We have developed a concise and regioselective aza‐Michael cyclization protocol for the synthesis of fused pyrazolo[3,4‐d]thiazoles and related polycyclic thiazolo heterocycles. A single electrophilic enone substrate bearing two Michael acceptor sites undergoes selective 1,4‐addition with diverse hydrazines and heterocyclic amines under mild reflux conditions to furnish exclusively the 1H‐regio‐isomers in good to excellent yields. DFT analyses of frontier molecular orbitals, parr local reactivity indices, and MEP maps predicted the higher electrophilicity of the olefinic C=C bond and the nucleophilicity of amine nitrogen centers, explaining the observed regioselectivity. Global Reactivity Descriptors confirmed that the kinetically and thermodynamically favored products align with our proposed mechanistic pathway. Molecular docking against key Gram‐positive (2IWC), Gram‐negative (2NXW), and anticancer (4OH4) protein targets demonstrated that several synthesized compounds bind favorably—often engaging the same active‐site residues as standard drugs—and exhibit binding energies comparable to or better than those references. In silico ADME/T profiling revealed compliance with Lipinski's rules, high predicted oral bioavailability, negligible blood–brain barrier permeability, acceptable toxicity profiles, and synthetic accessibility scores comparable to marketed drugs, supporting the feasibility of large‐scale synthesis. These findings highlight the promise of these heterocycles as lead scaffolds for further antibacterial and anticancer evaluation.

Conflict of Interest

The authors declare no conflict of interest.

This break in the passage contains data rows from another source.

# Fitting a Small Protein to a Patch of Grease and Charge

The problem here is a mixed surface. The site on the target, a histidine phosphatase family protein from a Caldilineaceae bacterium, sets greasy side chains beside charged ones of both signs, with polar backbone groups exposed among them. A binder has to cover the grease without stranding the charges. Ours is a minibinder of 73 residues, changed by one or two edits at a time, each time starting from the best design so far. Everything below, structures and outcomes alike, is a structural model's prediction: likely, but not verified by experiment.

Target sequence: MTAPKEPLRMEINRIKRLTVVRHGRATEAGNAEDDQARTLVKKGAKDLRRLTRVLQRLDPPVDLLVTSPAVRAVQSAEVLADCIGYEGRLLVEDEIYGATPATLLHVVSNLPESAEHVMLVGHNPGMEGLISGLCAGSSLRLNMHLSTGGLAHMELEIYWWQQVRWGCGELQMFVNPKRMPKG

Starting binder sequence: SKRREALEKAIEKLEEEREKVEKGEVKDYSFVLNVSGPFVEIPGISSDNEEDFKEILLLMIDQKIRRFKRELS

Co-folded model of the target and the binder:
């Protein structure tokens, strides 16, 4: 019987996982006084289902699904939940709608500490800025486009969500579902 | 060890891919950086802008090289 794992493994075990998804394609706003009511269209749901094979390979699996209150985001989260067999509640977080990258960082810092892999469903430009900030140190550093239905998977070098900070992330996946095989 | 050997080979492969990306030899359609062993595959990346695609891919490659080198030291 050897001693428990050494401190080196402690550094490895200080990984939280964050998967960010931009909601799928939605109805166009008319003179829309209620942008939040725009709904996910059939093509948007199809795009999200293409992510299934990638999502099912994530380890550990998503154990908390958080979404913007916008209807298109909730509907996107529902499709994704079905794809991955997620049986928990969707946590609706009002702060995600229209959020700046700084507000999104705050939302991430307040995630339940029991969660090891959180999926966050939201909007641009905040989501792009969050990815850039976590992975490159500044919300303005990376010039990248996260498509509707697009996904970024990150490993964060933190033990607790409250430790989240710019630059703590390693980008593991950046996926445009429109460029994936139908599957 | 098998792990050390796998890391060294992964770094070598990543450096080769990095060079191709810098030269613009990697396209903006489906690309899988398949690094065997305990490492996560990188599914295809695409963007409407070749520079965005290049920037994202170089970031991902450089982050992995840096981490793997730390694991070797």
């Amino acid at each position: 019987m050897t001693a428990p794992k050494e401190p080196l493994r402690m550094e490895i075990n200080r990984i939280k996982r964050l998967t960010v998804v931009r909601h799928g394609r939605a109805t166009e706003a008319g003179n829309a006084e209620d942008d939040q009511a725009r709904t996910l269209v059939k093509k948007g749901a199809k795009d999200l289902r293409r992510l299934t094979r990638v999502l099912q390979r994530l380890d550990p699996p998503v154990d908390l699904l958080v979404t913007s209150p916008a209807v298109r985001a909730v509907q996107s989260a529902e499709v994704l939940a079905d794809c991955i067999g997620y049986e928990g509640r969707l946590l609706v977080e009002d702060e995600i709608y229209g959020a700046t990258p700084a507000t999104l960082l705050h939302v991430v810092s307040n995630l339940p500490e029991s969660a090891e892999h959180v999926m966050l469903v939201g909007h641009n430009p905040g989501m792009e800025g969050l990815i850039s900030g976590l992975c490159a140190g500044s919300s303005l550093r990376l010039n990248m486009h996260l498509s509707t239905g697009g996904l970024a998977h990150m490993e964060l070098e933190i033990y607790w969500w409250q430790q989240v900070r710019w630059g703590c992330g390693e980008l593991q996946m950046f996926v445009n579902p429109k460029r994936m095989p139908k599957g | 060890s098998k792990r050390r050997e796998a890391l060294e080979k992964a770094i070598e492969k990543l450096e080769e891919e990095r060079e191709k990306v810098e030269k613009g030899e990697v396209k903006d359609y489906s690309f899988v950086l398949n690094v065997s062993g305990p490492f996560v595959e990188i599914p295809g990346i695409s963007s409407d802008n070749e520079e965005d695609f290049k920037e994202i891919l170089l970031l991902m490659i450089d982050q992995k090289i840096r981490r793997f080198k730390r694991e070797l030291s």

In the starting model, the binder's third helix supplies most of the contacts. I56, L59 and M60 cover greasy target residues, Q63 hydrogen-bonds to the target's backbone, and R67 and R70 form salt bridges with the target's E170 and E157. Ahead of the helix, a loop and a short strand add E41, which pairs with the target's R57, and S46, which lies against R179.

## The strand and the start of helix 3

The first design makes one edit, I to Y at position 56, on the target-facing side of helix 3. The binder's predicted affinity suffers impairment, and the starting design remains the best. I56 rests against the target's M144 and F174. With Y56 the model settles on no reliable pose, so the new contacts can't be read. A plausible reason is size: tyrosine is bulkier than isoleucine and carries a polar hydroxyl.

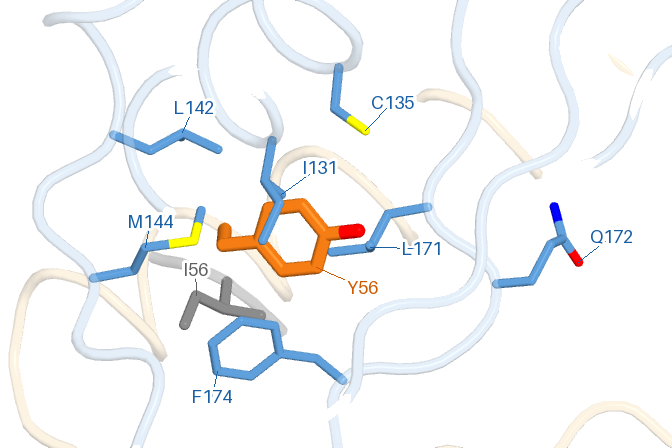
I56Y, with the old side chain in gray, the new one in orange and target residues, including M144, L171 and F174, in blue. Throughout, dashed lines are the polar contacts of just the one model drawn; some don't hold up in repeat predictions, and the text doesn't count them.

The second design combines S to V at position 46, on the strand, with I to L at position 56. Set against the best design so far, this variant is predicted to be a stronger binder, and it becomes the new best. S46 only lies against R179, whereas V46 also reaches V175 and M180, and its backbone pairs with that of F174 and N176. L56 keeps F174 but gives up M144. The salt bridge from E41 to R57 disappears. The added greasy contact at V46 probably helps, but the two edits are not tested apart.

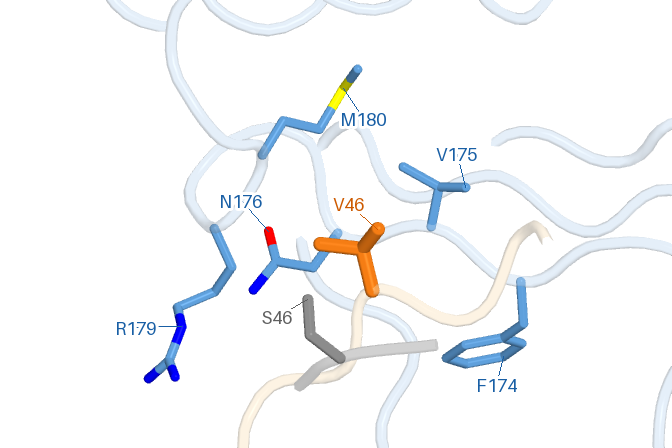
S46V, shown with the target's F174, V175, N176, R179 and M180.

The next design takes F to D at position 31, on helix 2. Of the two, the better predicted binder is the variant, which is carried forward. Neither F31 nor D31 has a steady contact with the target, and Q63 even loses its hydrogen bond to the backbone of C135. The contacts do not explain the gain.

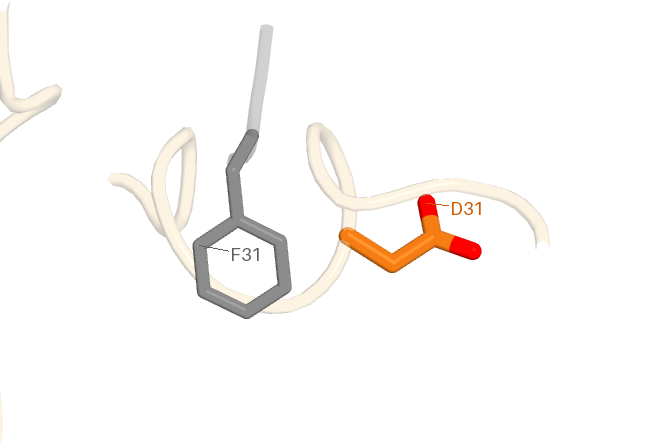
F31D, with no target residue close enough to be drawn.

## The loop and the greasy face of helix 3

Al‐Hazmi Ghaferah H., Al‐Humaidi Jehan Y., Riyadh Sayed M., Ahmed Mohamed S. M., Zaki Magdi E. A., Alruwaili Awatif H., Alanazi Khaled A., Almutairi Rajeh H., Gomha Sobhi M., ChemistryOpen 2025, 14, e202500393. 10.1002/open.202500393

Data Availability Statement

The data that support the findings of this study are available from the corresponding author upon reasonable request.